*** Input for this task ***
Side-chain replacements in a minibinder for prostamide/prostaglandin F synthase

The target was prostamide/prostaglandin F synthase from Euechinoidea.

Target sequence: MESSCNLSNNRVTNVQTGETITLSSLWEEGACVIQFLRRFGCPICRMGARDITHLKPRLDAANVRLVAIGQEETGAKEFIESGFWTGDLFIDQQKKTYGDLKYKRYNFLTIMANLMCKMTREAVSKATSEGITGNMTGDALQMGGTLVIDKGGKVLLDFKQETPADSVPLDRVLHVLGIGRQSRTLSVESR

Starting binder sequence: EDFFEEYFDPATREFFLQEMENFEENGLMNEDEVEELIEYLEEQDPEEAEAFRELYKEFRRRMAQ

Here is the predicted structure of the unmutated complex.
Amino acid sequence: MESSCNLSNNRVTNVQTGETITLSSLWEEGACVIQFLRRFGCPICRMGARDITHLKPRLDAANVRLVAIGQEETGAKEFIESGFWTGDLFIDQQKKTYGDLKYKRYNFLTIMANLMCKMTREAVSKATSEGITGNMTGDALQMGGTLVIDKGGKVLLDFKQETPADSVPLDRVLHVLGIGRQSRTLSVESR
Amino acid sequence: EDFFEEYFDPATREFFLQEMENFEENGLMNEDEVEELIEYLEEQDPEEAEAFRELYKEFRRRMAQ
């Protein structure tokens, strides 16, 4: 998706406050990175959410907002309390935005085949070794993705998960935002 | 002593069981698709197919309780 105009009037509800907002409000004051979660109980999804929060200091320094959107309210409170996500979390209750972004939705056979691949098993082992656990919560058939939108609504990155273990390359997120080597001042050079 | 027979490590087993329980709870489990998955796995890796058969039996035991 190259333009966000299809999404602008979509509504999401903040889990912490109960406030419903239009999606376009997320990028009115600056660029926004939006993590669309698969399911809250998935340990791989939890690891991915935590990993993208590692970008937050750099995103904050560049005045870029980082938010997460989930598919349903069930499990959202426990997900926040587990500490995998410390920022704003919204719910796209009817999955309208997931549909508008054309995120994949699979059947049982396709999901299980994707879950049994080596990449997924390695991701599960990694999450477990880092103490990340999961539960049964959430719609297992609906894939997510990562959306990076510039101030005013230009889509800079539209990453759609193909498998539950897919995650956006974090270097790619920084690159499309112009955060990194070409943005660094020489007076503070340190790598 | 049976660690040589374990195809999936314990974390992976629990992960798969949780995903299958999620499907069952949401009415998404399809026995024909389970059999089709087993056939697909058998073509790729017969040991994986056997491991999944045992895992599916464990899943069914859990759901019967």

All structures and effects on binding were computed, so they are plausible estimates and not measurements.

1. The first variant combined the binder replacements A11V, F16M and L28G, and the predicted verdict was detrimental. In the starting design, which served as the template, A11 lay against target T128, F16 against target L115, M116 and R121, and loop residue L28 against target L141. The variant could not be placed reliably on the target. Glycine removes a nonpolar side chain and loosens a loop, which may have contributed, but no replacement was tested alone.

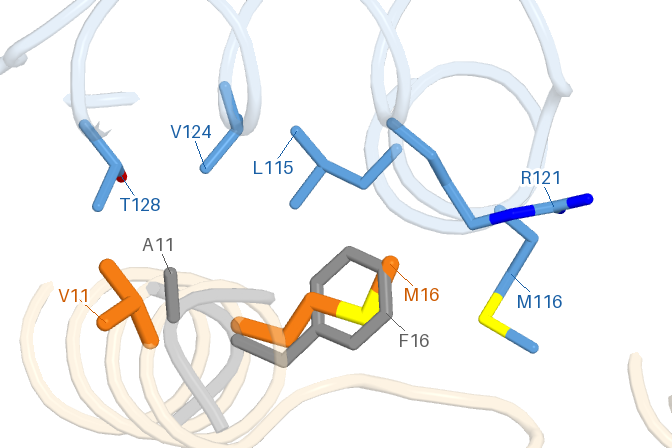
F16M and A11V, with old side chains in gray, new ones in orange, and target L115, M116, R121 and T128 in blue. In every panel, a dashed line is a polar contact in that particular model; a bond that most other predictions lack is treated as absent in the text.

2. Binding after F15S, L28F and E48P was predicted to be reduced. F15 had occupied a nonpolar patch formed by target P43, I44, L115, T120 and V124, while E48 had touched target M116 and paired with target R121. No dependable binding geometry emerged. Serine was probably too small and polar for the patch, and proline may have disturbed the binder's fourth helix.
*** End of Input for this task ***
* How to complete this task *
Would you output the data above exactly as written, but with no images?

* Written solution *
Side-chain replacements in a minibinder for prostamide/prostaglandin F synthase

The target was prostamide/prostaglandin F synthase from Euechinoidea.

Target sequence: MESSCNLSNNRVTNVQTGETITLSSLWEEGACVIQFLRRFGCPICRMGARDITHLKPRLDAANVRLVAIGQEETGAKEFIESGFWTGDLFIDQQKKTYGDLKYKRYNFLTIMANLMCKMTREAVSKATSEGITGNMTGDALQMGGTLVIDKGGKVLLDFKQETPADSVPLDRVLHVLGIGRQSRTLSVESR

Starting binder sequence: EDFFEEYFDPATREFFLQEMENFEENGLMNEDEVEELIEYLEEQDPEEAEAFRELYKEFRRRMAQ

Here is the predicted structure of the unmutated complex.
Amino acid sequence: MESSCNLSNNRVTNVQTGETITLSSLWEEGACVIQFLRRFGCPICRMGARDITHLKPRLDAANVRLVAIGQEETGAKEFIESGFWTGDLFIDQQKKTYGDLKYKRYNFLTIMANLMCKMTREAVSKATSEGITGNMTGDALQMGGTLVIDKGGKVLLDFKQETPADSVPLDRVLHVLGIGRQSRTLSVESR
Amino acid sequence: EDFFEEYFDPATREFFLQEMENFEENGLMNEDEVEELIEYLEEQDPEEAEAFRELYKEFRRRMAQ
């Protein structure tokens, strides 16, 4: 998706406050990175959410907002309390935005085949070794993705998960935002 | 002593069981698709197919309780 105009009037509800907002409000004051979660109980999804929060200091320094959107309210409170996500979390209750972004939705056979691949098993082992656990919560058939939108609504990155273990390359997120080597001042050079 | 027979490590087993329980709870489990998955796995890796058969039996035991 190259333009966000299809999404602008979509509504999401903040889990912490109960406030419903239009999606376009997320990028009115600056660029926004939006993590669309698969399911809250998935340990791989939890690891991915935590990993993208590692970008937050750099995103904050560049005045870029980082938010997460989930598919349903069930499990959202426990997900926040587990500490995998410390920022704003919204719910796209009817999955309208997931549909508008054309995120994949699979059947049982396709999901299980994707879950049994080596990449997924390695991701599960990694999450477990880092103490990340999961539960049964959430719609297992609906894939997510990562959306990076510039101030005013230009889509800079539209990453759609193909498998539950897919995650956006974090270097790619920084690159499309112009955060990194070409943005660094020489007076503070340190790598 | 049976660690040589374990195809999936314990974390992976629990992960798969949780995903299958999620499907069952949401009415998404399809026995024909389970059999089709087993056939697909058998073509790729017969040991994986056997491991999944045992895992599916464990899943069914859990759901019967």

All structures and effects on binding were computed, so they are plausible estimates and not measurements.

1. The first variant combined the binder replacements A11V, F16M and L28G, and the predicted verdict was detrimental. In the starting design, which served as the template, A11 lay against target T128, F16 against target L115, M116 and R121, and loop residue L28 against target L141. The variant could not be placed reliably on the target. Glycine removes a nonpolar side chain and loosens a loop, which may have contributed, but no replacement was tested alone.

F16M and A11V, with old side chains in gray, new ones in orange, and target L115, M116, R121 and T128 in blue. In every panel, a dashed line is a polar contact in that particular model; a bond that most other predictions lack is treated as absent in the text.

2. Binding after F15S, L28F and E48P was predicted to be reduced. F15 had occupied a nonpolar patch formed by target P43, I44, L115, T120 and V124, while E48 had touched target M116 and paired with target R121. No dependable binding geometry emerged. Serine was probably too small and polar for the patch, and proline may have disturbed the binder's fourth helix.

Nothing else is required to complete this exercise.